WHAT THE TASK ASKS: Begin the copy at the line containing "There is reason" in the data below and end it at the line containing "## 6. Q20T/R23Q", keeping each line exact and leaving out pictures.

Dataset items

────

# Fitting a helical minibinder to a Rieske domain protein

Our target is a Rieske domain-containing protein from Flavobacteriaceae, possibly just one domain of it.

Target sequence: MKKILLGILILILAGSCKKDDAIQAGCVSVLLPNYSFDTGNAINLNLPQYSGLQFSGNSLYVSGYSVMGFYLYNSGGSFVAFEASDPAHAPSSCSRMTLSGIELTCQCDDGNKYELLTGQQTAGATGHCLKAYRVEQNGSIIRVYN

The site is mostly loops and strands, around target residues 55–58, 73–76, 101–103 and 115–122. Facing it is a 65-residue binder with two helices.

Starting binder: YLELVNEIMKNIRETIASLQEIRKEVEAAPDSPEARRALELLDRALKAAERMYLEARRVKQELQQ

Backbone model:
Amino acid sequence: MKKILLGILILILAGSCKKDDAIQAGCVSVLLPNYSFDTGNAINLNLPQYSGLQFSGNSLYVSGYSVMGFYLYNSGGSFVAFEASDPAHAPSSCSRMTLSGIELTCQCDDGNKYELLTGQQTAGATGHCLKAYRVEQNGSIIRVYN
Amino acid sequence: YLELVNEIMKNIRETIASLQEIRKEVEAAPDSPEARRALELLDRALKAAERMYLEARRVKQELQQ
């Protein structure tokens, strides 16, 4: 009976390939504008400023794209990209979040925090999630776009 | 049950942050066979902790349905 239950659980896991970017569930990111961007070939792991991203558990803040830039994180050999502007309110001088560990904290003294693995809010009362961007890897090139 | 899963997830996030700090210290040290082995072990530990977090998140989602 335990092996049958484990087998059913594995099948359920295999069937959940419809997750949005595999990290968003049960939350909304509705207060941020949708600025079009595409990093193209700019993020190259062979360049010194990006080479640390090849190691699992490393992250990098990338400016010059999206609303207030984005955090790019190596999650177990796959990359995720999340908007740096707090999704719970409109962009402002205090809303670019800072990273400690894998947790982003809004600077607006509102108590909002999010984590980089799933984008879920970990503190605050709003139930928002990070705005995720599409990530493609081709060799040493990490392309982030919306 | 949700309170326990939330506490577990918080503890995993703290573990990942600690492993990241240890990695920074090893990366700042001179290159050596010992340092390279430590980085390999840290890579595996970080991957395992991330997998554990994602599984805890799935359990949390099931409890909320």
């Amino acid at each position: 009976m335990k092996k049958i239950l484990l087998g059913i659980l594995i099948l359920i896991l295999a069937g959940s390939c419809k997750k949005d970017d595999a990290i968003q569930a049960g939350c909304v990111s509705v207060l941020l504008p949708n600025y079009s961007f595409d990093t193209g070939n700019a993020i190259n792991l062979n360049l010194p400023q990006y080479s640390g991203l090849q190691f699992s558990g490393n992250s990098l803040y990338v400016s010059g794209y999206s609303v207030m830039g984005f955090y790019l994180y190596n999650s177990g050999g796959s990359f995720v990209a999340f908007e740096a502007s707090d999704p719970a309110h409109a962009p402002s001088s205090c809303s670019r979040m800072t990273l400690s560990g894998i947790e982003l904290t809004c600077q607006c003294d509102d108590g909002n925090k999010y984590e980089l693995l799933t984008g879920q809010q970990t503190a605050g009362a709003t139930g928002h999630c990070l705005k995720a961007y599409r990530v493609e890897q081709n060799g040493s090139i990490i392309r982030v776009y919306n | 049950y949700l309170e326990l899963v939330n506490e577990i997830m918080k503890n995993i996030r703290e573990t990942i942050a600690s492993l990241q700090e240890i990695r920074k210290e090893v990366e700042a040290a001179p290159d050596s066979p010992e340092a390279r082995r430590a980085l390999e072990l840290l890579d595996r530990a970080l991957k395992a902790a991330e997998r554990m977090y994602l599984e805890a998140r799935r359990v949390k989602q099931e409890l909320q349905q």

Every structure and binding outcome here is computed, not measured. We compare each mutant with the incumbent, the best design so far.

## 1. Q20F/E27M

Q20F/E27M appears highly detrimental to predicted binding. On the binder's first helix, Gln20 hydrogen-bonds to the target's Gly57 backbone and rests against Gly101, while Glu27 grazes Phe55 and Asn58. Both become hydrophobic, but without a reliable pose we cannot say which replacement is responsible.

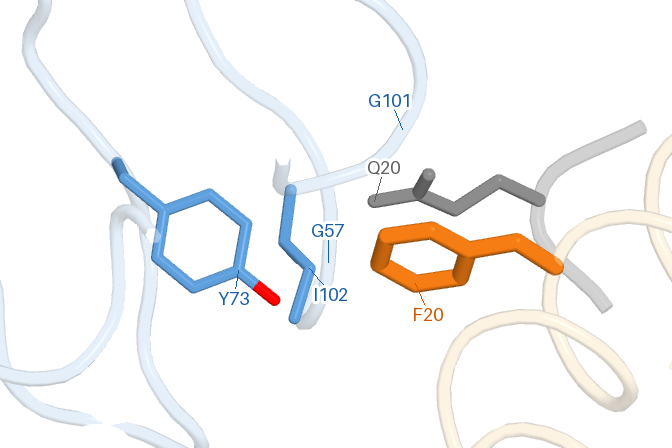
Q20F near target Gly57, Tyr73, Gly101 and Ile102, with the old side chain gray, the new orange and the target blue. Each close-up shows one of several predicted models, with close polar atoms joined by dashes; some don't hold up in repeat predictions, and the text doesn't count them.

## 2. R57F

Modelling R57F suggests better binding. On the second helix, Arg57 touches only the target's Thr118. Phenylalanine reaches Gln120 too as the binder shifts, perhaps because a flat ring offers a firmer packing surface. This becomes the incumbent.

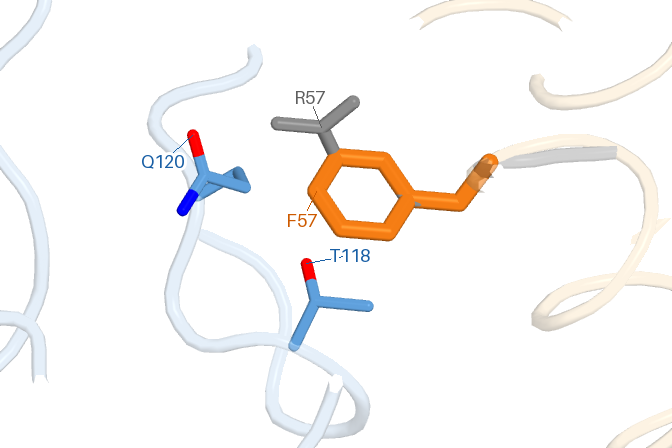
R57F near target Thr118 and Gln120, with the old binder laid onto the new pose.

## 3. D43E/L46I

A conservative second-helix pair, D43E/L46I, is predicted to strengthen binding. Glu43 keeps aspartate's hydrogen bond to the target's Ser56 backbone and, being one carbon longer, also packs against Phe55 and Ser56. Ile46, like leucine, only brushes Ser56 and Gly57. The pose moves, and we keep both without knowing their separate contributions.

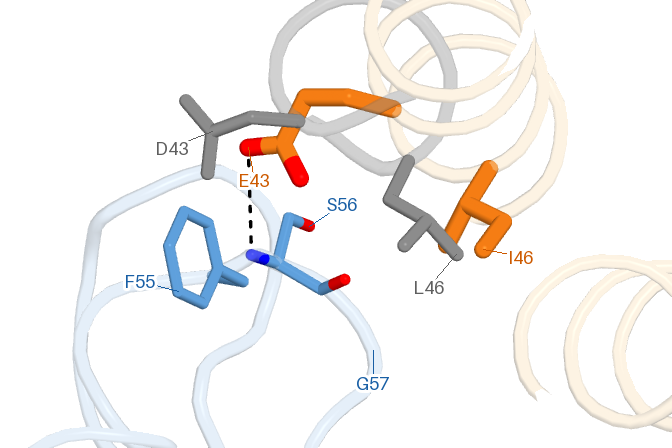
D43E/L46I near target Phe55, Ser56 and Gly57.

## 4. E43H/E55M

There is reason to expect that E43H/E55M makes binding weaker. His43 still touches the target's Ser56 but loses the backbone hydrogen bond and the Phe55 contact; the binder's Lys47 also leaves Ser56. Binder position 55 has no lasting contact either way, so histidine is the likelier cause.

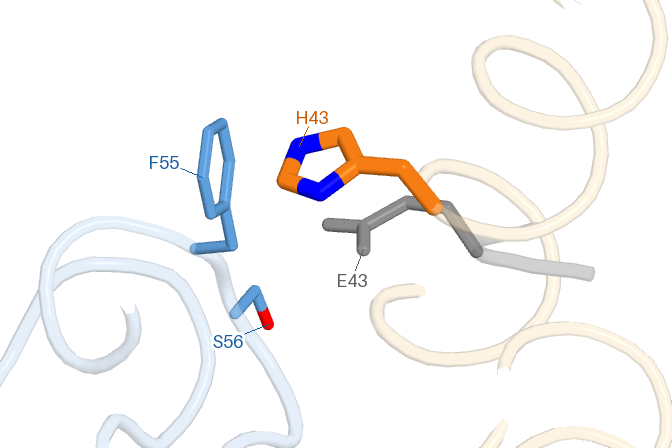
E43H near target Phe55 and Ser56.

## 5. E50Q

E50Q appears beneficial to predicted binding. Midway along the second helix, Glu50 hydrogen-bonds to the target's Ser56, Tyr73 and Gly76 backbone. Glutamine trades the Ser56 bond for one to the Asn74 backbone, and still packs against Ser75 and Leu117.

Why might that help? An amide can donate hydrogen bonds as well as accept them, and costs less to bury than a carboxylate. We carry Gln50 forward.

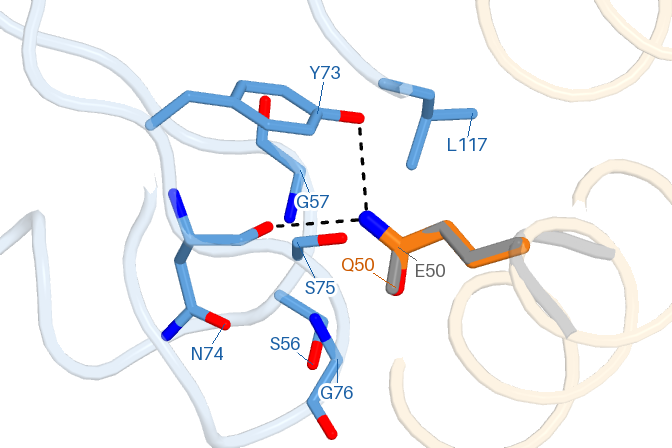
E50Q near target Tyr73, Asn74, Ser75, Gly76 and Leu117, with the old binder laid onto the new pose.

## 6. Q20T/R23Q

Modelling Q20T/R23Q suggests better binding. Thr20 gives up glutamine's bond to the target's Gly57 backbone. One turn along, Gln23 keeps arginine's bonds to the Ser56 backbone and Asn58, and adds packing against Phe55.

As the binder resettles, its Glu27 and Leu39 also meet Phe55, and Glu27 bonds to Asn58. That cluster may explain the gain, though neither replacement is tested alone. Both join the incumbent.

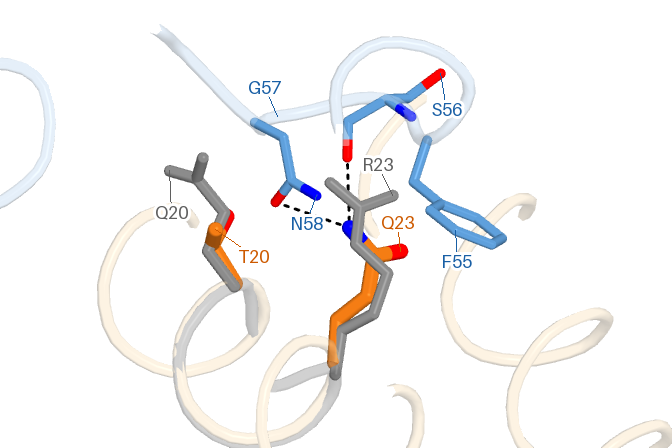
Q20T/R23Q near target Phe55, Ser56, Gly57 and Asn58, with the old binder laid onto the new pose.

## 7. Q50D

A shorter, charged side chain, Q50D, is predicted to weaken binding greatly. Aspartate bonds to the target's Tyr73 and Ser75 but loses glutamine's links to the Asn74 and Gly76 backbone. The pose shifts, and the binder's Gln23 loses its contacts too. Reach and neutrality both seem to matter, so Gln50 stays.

────

ANSWER:
There is reason to expect that E43H/E55M makes binding weaker. His43 still touches the target's Ser56 but loses the backbone hydrogen bond and the Phe55 contact; the binder's Lys47 also leaves Ser56. Binder position 55 has no lasting contact either way, so histidine is the likelier cause.

E43H near target Phe55 and Ser56.

## 5. E50Q

E50Q appears beneficial to predicted binding. Midway along the second helix, Glu50 hydrogen-bonds to the target's Ser56, Tyr73 and Gly76 backbone. Glutamine trades the Ser56 bond for one to the Asn74 backbone, and still packs against Ser75 and Leu117.

Why might that help? An amide can donate hydrogen bonds as well as accept them, and costs less to bury than a carboxylate. We carry Gln50 forward.

E50Q near target Tyr73, Asn74, Ser75, Gly76 and Leu117, with the old binder laid onto the new pose.

## 6. Q20T/R23Q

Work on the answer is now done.